▶ **TASK PROMPT**:
Copy exactly the lines of the data below that run from the line holding "Binder aspartate 17" through the line holding "Binder leucine 72", both ends included.

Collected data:

__________________________________________________

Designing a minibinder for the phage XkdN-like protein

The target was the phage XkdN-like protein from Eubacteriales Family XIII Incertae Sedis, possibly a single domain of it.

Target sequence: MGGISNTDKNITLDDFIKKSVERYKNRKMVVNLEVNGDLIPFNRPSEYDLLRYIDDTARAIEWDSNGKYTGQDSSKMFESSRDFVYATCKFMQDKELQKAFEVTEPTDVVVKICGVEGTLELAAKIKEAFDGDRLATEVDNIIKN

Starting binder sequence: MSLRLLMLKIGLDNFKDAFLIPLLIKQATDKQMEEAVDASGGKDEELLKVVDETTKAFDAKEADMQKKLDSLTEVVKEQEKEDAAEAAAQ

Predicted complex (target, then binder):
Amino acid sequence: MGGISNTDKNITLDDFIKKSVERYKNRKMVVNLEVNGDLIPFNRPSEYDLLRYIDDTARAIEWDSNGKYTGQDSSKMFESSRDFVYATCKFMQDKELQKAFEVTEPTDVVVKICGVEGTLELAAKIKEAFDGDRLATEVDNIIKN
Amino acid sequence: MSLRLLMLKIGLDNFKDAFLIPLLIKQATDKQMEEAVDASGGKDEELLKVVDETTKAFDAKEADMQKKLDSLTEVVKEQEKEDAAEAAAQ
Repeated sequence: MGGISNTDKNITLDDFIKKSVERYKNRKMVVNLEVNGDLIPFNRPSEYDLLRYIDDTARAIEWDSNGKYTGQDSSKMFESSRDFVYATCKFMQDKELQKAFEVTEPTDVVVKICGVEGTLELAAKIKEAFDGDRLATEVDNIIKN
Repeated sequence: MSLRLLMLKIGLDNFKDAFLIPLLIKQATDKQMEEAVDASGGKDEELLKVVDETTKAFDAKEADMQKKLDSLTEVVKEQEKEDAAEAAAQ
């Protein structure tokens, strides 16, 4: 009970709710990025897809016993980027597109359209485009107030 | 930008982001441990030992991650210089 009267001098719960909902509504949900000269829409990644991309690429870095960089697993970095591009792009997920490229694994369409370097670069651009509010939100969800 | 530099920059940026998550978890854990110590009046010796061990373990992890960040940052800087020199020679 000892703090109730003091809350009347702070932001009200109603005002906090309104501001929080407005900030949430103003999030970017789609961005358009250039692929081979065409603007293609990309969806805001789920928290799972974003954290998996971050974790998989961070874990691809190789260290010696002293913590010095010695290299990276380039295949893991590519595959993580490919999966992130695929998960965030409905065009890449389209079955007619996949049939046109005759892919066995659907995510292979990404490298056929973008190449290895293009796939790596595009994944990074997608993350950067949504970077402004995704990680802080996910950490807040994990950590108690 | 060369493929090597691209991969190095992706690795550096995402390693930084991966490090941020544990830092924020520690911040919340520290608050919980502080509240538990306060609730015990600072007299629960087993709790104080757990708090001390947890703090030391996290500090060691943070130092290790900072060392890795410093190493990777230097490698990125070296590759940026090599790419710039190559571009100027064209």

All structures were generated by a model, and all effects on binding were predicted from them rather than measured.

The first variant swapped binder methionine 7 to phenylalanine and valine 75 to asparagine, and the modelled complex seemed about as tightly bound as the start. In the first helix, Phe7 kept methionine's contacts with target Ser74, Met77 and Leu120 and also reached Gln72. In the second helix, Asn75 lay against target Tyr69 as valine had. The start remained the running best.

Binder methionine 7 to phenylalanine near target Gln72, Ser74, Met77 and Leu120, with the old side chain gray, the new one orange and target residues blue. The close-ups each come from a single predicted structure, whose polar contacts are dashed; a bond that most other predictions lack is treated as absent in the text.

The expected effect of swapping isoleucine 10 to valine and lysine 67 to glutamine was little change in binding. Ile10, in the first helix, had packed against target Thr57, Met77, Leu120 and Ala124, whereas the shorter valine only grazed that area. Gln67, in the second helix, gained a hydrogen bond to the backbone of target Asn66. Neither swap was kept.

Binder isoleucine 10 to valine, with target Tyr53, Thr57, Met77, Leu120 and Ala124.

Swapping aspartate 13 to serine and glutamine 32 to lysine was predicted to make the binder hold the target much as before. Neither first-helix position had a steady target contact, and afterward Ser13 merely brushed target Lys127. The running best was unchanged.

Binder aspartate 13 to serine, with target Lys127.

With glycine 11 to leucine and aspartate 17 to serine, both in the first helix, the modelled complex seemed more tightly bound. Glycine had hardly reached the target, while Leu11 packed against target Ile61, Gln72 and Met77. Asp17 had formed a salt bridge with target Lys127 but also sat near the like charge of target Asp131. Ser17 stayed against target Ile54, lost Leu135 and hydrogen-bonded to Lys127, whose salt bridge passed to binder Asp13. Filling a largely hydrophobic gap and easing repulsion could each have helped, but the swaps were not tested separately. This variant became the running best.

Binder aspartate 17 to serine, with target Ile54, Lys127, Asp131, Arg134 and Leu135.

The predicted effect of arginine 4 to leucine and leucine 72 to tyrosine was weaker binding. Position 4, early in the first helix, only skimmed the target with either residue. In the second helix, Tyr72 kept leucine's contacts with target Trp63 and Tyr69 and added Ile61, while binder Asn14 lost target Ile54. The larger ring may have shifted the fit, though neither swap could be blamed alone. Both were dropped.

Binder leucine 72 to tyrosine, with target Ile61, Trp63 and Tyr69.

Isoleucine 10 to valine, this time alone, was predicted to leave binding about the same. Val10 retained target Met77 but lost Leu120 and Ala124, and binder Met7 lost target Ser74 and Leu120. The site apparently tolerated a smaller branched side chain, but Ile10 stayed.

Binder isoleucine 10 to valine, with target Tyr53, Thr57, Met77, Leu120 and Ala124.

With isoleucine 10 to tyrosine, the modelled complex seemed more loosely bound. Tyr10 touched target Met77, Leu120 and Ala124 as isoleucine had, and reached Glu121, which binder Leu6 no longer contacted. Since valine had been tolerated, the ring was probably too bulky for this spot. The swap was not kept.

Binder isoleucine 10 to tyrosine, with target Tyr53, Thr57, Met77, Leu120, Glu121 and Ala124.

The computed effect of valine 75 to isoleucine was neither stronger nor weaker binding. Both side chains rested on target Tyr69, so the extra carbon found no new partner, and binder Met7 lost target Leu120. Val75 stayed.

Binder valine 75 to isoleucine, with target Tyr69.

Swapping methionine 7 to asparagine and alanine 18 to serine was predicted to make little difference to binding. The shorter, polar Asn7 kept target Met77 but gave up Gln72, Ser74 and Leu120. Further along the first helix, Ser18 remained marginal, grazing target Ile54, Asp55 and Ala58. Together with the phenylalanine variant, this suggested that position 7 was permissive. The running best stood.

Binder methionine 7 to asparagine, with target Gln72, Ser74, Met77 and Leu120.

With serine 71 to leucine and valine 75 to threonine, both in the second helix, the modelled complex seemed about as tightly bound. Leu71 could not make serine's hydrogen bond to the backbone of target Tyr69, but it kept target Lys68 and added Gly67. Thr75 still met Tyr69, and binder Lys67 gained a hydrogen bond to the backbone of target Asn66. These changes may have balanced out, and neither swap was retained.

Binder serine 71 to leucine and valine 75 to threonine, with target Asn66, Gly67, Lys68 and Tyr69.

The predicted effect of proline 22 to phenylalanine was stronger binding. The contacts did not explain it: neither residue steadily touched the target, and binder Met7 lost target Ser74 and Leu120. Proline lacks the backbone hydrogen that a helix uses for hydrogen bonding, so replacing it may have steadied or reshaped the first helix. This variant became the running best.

__________________________________________________

▶ **ANSWER SECTION**:
Binder aspartate 17 to serine, with target Ile54, Lys127, Asp131, Arg134 and Leu135.

The predicted effect of arginine 4 to leucine and leucine 72 to tyrosine was weaker binding. Position 4, early in the first helix, only skimmed the target with either residue. In the second helix, Tyr72 kept leucine's contacts with target Trp63 and Tyr69 and added Ile61, while binder Asn14 lost target Ile54. The larger ring may have shifted the fit, though neither swap could be blamed alone. Both were dropped.

Binder leucine 72 to tyrosine, with target Ile61, Trp63 and Tyr69.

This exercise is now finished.